As international leaders are trying to work out the most effective ways of healing the war-torn Iraq, the head of one of the world's most prominent humanitarian organizations says Iraq has all of the resources necessary to make a quick recovery. James Donahower has more on a conference on Iraq Wednesday in New York.
The New York-based International Rescue Committee provides humanitarian aid to victims of oppression and conflict the world over. IRC President George Rupp notes that Iraq is extremely well off in comparison to many regions of the world.
"This is a very fertile country. This is not an impoverished country. This is not an uneducated country," he said. "It has been horrifically victimized by the regime of Saddam Hussein and by the disastrous consequences of the economic policies that have had to be developed over the last 12 years due to sanctions."
For example, Mr. Rupp says once Iraq's agricultural infrastructure is restored, the nation will be able to feed itself and divert funds previously spent on food to other aspects of the rebuilding process. He says further that it will become a net exporter of grain.

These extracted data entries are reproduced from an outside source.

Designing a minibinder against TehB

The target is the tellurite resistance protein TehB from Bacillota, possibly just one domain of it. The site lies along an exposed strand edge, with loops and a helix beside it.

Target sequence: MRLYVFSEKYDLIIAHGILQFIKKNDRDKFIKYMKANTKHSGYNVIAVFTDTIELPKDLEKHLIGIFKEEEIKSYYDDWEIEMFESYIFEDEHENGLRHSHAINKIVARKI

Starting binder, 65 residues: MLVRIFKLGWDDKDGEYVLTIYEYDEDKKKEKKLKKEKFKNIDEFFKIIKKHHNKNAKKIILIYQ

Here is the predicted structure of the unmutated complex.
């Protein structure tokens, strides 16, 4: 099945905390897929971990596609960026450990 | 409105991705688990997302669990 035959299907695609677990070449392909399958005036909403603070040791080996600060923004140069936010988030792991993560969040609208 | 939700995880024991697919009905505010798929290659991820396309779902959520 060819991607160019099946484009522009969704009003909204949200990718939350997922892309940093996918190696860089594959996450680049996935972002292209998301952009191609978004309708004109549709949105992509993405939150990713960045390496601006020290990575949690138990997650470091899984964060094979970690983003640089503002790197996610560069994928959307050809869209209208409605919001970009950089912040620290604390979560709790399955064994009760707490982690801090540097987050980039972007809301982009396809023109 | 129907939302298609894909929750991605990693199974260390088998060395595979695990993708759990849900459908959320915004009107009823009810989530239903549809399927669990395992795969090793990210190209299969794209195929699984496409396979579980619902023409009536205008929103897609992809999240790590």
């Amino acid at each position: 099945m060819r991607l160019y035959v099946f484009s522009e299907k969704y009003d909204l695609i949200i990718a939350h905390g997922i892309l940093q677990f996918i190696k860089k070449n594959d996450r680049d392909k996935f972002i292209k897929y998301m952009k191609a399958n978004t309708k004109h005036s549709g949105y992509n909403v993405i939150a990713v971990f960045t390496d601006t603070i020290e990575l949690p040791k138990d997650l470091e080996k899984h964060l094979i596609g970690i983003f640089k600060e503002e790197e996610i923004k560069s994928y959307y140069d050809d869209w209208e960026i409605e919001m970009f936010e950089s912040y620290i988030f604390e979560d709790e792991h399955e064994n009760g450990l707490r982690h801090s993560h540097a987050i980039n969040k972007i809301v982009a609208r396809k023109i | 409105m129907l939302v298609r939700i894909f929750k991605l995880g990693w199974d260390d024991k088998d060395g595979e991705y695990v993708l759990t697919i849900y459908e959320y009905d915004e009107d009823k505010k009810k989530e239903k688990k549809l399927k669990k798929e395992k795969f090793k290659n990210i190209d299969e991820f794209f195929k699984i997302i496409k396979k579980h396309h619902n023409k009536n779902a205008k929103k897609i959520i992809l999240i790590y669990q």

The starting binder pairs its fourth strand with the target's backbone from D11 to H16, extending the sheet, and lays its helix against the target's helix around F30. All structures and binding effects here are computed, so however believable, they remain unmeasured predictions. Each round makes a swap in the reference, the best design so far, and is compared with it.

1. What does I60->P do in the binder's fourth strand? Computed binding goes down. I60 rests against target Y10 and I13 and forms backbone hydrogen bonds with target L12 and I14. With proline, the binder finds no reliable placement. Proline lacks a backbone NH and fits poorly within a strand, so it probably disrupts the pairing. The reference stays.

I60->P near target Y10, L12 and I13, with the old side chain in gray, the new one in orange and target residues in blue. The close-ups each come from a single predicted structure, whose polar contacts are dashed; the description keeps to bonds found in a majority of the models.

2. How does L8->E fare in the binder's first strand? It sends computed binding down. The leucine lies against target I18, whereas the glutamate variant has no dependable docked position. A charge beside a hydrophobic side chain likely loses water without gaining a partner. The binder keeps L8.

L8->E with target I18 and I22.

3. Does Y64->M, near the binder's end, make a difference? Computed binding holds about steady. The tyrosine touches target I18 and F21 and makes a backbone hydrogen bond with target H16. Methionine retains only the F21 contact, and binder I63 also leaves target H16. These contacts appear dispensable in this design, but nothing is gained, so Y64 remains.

The IRC currently has five teams in Iraq and surrounding countries restoring water, sanitation, and primary health care, and working with displaced persons. But Mr. Rupp notes that Iraq's ample resources will make the group's stint in the country relatively short.
"The humanitarian emergency in Iraq, within three to six months, is no longer going to be as acute as the emergency in many other parts of the world," he said. "Our concern is to act where we have a comparative advantage, namely in water and sanitation and related matters, and then move on to other areas of the world that need our services far more than Iraq will, because Iraq has, unless it is very badly managed, has the capacity to be back on its feet really quite quickly."
Many humanitarian observers say Iraq's recovery will depend on how it is managed, and who by.
U.N. Undersecretary-General Shashi Thardoor says Iraq must establish its sovereignty as soon as possible because any questions about who is running the country will have devastating economic effects.
"Buyers and shippers will have real issues buying a product to which somebody else might assert legal claim," he said. "This is something I think people need to be very conscience of. These are issues of international law, not merely petty concerns, but fundamental ones."
Mr. Thardoor says the United Nations should take over for the United States and United Kingdom as soon as coalition forces have established a secure state and, in turn, give power over to an Iraqi interim government as soon as possible.
Mr. Thandoor says the transformation which took place in Afghanistan after the removal of the Taliban could serve as a model for Iraq, moving forward.
He and Mr. Rupp discussed the issue at the Council on Foreign Relations in New York.